A luz da palavra

Com a profundidade que lhe é própria, principia o livro sagrado dos cristãos: “Faça-se a luz!” e as trevas se dissiparam. Com o início da raça humana e antes da descoberta da palavra os homens viviam em uma espécie de escuridão, e a luz começaria a se fazer aos poucos, na exata medida em que se comunicassem. Hoje, a “luz da palavra” não atingiu seu requinte máximo de perfeição, ou teve seu apogeu e está declinando com paulatina volta às trevas.

Em recentes solenidades de formaturas, da platéia, observei a facilidade com que nos discursos se usam termos como “constituição”, “legalidade”, “democracia”, “estado de direito”, “justiça”, “justiça social”. E assim, arrancam acalorados manifestos da platéia. Creio que os aplausos são, em verdade, pela vitória pessoal do formando, e não pela comparação do que se fala com a realidade. Se conseguíssemos colocar em um grande livro todos os discursos de formaturas dos últimos vinte anos, de quaisquer áreas, poderíamos fundar uma sociedade “lítero-musical” e, nos objetivos sociais, todas as utopias inatingíveis que pinçaríamos dessas belas peças.

Certa feita, quando falávamos de liberdade de expressão, um senhor chinês nos narrou que em determinada época e ponto da China, a repressão atingira um grau tão elevado que muitas pessoas estavam trocando a palavra por gestos.
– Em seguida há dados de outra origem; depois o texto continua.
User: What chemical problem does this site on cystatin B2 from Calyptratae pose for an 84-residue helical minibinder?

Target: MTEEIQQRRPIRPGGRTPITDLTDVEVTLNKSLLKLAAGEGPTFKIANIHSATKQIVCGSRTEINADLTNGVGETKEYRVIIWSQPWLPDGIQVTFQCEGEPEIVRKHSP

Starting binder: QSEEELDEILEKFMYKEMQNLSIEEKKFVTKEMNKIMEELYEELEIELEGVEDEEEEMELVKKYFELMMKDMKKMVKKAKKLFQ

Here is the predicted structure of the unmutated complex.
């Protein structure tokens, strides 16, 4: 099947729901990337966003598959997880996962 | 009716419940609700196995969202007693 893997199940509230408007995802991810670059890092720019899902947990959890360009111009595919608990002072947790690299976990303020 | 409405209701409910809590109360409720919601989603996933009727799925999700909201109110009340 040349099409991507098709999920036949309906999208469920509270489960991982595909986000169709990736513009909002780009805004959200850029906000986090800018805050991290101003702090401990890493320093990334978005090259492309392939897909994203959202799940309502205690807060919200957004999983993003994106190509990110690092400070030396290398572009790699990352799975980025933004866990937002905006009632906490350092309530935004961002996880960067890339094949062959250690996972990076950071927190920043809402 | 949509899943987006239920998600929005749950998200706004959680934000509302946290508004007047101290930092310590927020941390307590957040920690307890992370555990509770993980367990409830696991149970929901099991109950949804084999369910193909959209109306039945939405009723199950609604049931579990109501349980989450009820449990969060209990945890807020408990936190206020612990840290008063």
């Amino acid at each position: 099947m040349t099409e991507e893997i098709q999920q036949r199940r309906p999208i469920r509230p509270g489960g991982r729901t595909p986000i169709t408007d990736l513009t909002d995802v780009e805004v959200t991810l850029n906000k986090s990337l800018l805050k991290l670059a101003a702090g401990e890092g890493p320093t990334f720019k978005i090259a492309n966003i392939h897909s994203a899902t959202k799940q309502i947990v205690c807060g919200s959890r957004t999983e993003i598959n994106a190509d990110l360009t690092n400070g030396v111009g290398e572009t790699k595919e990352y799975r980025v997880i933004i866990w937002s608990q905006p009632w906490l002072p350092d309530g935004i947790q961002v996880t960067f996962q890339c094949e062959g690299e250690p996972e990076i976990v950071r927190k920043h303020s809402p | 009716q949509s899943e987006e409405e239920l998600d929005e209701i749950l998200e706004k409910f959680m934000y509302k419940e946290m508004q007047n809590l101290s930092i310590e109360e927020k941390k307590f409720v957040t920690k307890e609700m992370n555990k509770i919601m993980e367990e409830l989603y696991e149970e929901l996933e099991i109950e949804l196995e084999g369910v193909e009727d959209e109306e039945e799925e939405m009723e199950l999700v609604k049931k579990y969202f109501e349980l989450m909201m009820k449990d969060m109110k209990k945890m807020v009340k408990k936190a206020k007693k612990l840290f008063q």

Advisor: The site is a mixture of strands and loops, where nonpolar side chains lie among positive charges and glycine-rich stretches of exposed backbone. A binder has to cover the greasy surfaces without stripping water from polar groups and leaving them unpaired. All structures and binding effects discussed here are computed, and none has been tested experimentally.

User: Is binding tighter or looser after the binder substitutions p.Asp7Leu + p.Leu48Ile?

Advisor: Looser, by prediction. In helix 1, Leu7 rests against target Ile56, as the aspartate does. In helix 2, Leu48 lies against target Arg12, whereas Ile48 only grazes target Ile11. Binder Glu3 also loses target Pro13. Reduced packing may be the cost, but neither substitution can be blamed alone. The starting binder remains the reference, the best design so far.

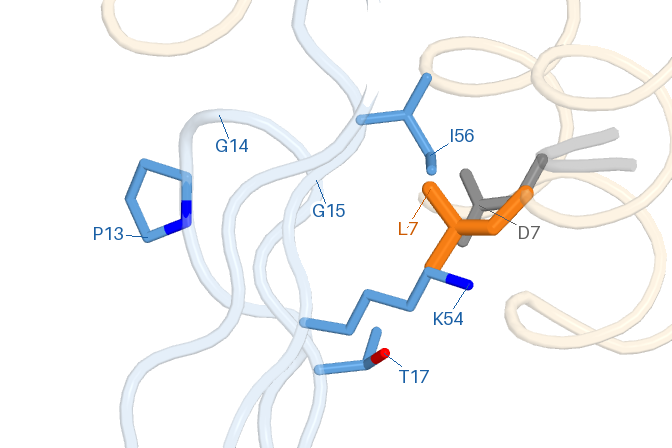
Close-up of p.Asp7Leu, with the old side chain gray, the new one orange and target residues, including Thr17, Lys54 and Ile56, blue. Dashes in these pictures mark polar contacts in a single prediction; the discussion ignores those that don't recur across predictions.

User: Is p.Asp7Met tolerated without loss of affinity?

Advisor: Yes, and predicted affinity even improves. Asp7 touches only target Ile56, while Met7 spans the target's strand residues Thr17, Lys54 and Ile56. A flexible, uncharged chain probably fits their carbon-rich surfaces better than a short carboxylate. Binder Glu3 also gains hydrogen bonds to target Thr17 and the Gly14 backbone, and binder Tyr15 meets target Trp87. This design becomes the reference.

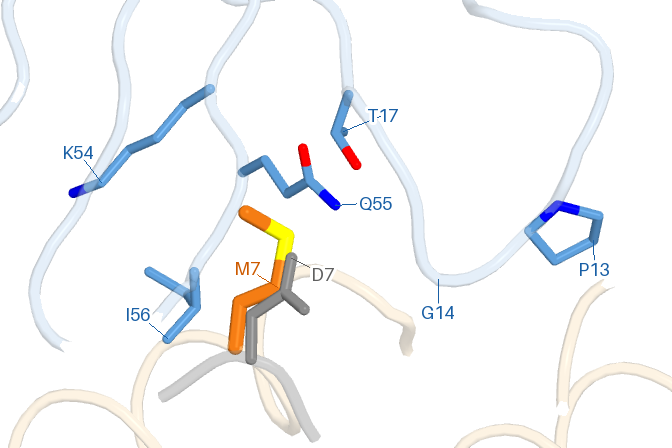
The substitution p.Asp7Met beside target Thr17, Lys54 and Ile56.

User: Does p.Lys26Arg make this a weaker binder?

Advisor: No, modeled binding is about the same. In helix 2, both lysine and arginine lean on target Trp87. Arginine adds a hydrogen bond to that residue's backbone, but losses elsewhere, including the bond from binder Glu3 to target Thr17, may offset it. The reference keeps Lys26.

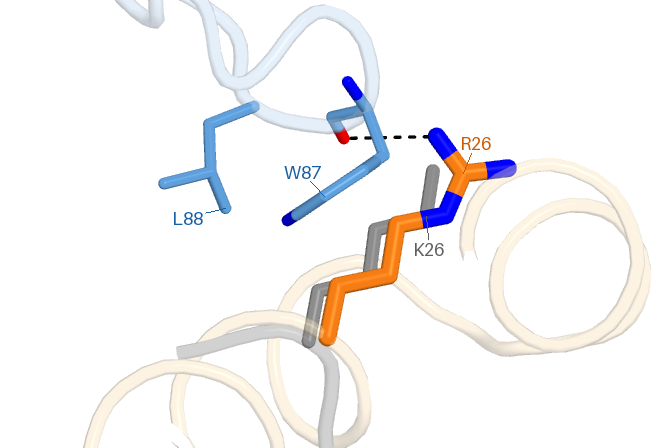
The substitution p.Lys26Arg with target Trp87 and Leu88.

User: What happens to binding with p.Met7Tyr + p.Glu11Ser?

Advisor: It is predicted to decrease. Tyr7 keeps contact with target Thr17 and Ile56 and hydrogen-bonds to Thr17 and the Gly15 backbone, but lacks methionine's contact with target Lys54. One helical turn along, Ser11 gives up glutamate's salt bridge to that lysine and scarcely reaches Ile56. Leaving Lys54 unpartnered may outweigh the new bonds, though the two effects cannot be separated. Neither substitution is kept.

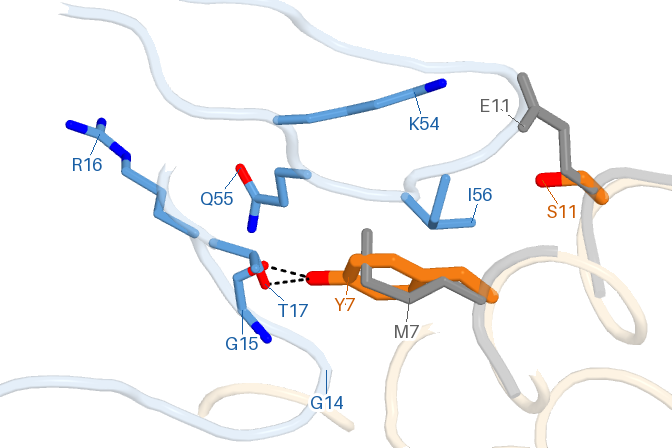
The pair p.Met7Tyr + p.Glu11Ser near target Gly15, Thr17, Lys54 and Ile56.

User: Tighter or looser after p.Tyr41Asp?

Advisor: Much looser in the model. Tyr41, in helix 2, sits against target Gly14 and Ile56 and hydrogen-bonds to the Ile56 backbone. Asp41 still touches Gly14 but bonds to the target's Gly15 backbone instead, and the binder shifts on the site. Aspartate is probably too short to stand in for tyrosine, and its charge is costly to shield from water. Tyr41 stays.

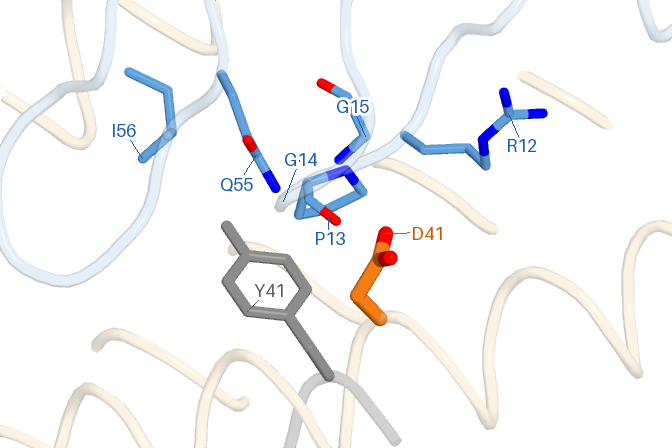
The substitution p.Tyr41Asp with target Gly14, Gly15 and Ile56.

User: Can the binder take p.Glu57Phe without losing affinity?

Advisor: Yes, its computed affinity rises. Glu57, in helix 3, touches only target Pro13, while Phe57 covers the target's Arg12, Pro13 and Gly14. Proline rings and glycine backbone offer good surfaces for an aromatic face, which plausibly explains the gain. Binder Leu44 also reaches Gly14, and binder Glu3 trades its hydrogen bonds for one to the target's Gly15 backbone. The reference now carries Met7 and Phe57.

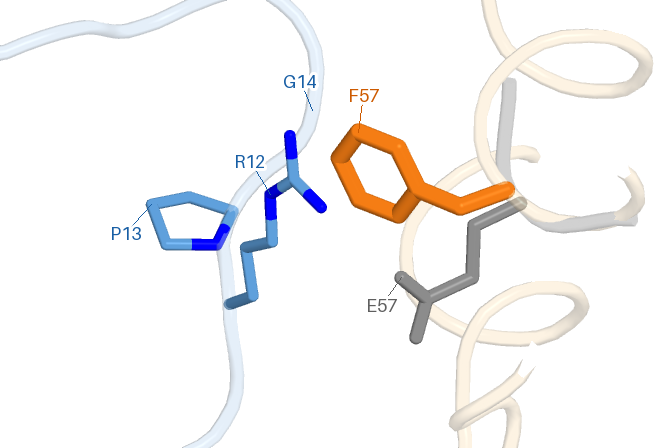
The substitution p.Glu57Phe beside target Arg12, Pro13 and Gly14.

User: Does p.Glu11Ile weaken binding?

Assim, imaginavam elas, não correriam riscos de incompreensões ou erradas interpretações, com conseqüências letais.

Quando nascemos nos comunicamos com a linguagem do sono, da calma, do choro e todos nos compreendem. Como admitir que pessoas adultas e preparadas não entendam o que está escrito nas leis pátrias ou nas solicitações dos cidadãos quando as invocam em seu socorro? Acredito mais que pessoas detentoras de poder entendem perfeitamente e se beneficiam desse “faz-de-conta da incompreensão” e, enquanto não contidas, vão exercendo seu despotismo, impondo suas vontades pessoais acima das leis, reinando em geral sobre os socialmente mais frágeis e desprotegidos.

Admitir que se instale em cada sala de repartição pública dos poderes um “pequeno reinado” com cultura e sistemas próprios, quando o princípio da legalidade buscou exatamente abolir essas práticas, é, sem dúvida alguma, um recuo. Fôssemos uma orquestra e nossas leis as partituras, estaríamos desempregados com nossos instrumentos, pois, no conjunto, produziríamos ensurdecedores ruídos jamais comparáveis com música.

Lamento o atual quadro de trevas. Palavras: “lei”, “amor”, “justiça”, “direito”, “cidadania”, “respeito”, “prudência”, “fraternidade”, entre tantas preciosidades, não podem ser reduzidas a meros sons sem sentido. São termos tão significativos que levam a uma pronta compreensão, em qualquer idioma. De que valem as liberdades públicas, mesmo de expressão ou legalidade na ausência da seriedade? Lembremo-nos que um tiro de canhão ou um “considere-se preso!” têm compreensão e aplicações imediatas.

Não estou aqui exumando o bíblico “surdo que não quer ouvir”, e sim um “falso surdo contemporâneo”, perigoso déspota que funda aí seu reinado. Talvez o meramente dizer e compreender seja fácil. Difícil será debelar esses “reinados do faz-de-conta da incompreensão”. Pior que a Torre de Babel, nossas atuais trevas. Não estamos nos entendendo, embora com um mesmo idioma…

Elias Mattar Assad (eliasmattarassad.com.br) é presidente da Associação Paranaense dos Advogados Criminalistas.